After an initial export-led lift-off in the 1980s and 90s, the financial crisis of 2008 dramatically curtailed the global market for Chinese products. To avoid massive layoffs and social tensions, the Chinese leadership refocused production on domestic infrastructure, and later global infrastructure projects such as the Belt and Road initiative. This was principally funded by debt, leading to many of the debt-overhang issues identified by economists.

Domestic development was orchestrated by local government in such a vast country, but these institutions were prevented from raising capital directly or running deficits. Instead, they created their own companies, the Local Government Financing Vehicles which were capitalised by land grants or initial cash injections, but which were then able to raise additional funds from banks or the shadow sector.

Debt subsequently ballooned, much of it under the radar of official statistics. Meanwhile property prices were rising fast, showing signs of a bubble.

Professor Lee is sanguine about these risks. Government control of the economy, the existence of capital controls and the increasing global role of the renminbi all combine to afford the Chinese government many economic levers.
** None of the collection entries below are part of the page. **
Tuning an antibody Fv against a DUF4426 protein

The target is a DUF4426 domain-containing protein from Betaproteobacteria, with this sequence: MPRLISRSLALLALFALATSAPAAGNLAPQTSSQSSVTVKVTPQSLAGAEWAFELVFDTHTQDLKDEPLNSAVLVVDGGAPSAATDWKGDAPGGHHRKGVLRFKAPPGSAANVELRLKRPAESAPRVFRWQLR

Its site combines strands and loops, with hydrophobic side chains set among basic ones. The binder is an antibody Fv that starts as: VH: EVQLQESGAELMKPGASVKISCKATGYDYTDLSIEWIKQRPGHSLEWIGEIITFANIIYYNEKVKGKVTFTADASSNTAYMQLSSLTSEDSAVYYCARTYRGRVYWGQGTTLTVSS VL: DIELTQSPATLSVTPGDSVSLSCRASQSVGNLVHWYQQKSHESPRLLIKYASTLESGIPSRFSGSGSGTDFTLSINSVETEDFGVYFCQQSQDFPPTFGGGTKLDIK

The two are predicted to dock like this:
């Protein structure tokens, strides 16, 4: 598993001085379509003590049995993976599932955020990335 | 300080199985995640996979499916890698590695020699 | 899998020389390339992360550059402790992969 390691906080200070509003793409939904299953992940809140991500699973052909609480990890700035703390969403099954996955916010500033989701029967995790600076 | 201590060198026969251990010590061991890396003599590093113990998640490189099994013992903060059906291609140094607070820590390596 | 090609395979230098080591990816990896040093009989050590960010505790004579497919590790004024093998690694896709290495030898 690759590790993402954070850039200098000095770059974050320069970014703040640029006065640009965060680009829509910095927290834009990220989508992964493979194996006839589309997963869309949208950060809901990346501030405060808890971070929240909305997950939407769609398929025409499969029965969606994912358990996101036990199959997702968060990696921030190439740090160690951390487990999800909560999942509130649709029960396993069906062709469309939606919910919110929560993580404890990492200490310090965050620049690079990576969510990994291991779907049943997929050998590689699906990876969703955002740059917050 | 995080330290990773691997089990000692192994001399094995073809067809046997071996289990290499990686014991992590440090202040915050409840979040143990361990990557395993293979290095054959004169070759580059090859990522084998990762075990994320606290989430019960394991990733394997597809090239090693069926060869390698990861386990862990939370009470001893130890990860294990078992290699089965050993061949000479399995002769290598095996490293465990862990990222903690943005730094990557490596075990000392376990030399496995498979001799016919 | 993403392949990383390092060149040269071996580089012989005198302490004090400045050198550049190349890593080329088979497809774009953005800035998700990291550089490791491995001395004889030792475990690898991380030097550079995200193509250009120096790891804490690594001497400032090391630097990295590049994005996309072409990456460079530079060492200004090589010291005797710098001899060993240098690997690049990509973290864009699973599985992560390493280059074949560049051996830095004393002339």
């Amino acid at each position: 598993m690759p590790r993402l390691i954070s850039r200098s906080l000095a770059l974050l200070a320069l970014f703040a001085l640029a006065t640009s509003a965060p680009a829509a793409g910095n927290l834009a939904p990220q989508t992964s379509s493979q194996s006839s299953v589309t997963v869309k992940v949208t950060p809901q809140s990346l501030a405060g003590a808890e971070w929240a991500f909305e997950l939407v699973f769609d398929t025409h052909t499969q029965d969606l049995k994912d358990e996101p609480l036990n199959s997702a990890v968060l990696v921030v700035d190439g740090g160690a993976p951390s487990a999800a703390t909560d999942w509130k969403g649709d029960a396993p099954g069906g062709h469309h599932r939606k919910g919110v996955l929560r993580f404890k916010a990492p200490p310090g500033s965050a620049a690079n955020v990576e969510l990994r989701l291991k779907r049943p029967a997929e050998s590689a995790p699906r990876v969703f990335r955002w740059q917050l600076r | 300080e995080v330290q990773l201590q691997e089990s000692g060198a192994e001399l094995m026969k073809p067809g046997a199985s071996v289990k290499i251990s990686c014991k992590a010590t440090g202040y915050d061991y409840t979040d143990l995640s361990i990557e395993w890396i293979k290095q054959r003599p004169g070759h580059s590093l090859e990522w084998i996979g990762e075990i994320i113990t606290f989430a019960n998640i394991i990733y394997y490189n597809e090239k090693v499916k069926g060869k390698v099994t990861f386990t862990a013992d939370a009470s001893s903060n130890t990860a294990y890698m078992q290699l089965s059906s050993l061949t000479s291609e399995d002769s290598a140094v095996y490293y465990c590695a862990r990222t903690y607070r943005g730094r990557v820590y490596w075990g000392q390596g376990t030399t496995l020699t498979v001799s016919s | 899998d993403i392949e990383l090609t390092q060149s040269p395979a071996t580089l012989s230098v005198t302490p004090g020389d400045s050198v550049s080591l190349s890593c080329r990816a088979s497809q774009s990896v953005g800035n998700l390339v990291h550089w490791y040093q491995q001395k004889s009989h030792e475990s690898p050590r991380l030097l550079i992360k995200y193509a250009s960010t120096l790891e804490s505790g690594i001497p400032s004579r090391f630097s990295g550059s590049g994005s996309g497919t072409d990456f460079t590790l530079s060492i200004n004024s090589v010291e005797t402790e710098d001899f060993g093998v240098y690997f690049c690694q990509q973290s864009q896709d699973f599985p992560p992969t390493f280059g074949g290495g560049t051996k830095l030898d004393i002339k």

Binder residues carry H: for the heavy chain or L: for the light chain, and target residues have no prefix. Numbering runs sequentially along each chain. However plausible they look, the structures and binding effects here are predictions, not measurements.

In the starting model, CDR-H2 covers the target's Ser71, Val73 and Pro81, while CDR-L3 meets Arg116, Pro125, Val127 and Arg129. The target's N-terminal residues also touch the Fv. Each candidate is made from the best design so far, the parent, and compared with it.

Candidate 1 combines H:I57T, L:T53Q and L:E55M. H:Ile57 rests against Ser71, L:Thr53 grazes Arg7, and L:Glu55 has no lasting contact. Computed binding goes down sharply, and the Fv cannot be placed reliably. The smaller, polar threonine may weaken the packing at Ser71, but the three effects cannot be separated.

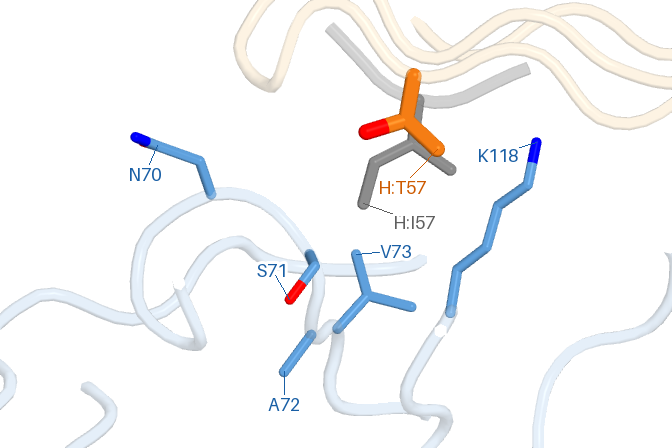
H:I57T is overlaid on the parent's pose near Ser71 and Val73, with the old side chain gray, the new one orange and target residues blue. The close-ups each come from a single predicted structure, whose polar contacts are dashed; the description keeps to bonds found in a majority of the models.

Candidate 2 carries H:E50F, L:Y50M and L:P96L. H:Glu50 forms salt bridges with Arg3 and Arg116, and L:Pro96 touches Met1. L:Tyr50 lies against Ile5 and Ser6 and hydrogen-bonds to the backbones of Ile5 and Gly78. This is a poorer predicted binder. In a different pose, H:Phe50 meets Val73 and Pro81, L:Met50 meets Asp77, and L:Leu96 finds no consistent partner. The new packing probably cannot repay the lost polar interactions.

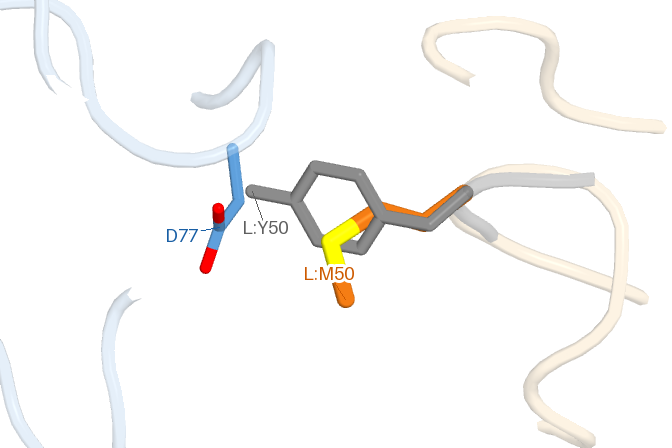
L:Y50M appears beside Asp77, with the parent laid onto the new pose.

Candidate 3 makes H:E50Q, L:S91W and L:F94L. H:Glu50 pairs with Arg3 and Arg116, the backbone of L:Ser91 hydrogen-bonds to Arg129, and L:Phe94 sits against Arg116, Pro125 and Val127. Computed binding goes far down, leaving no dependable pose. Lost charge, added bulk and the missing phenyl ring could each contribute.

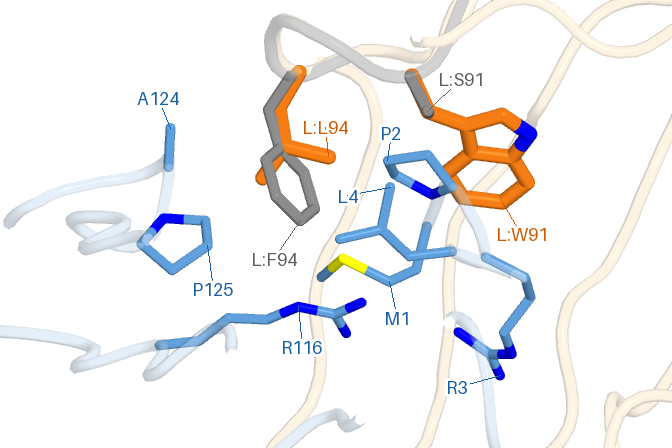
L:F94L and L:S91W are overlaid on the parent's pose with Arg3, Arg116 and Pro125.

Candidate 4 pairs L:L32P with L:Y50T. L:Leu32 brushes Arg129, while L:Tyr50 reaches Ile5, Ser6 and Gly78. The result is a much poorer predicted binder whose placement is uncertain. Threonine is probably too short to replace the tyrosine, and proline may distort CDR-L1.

She does not foresee a hard landing.

In the final part of the book, the author is at pains to identify some of the advantages of the Chinese economic system over that of America. The absence of a litigious culture, the extraordinary talents of the Chinese workforce, and the government's concerns to avoid social division.

China may not be formally democratic in the way of the States, but the party is highly sensitive to public opinion and concerned to prioritise policies which promote social cohesion, such as green development and poverty alleviation.

So that's the argument from the Chinese side of the fence. It's up to the reader, now better informed about the background, to decide which aspects of Professor Lee's arguments they find convincing.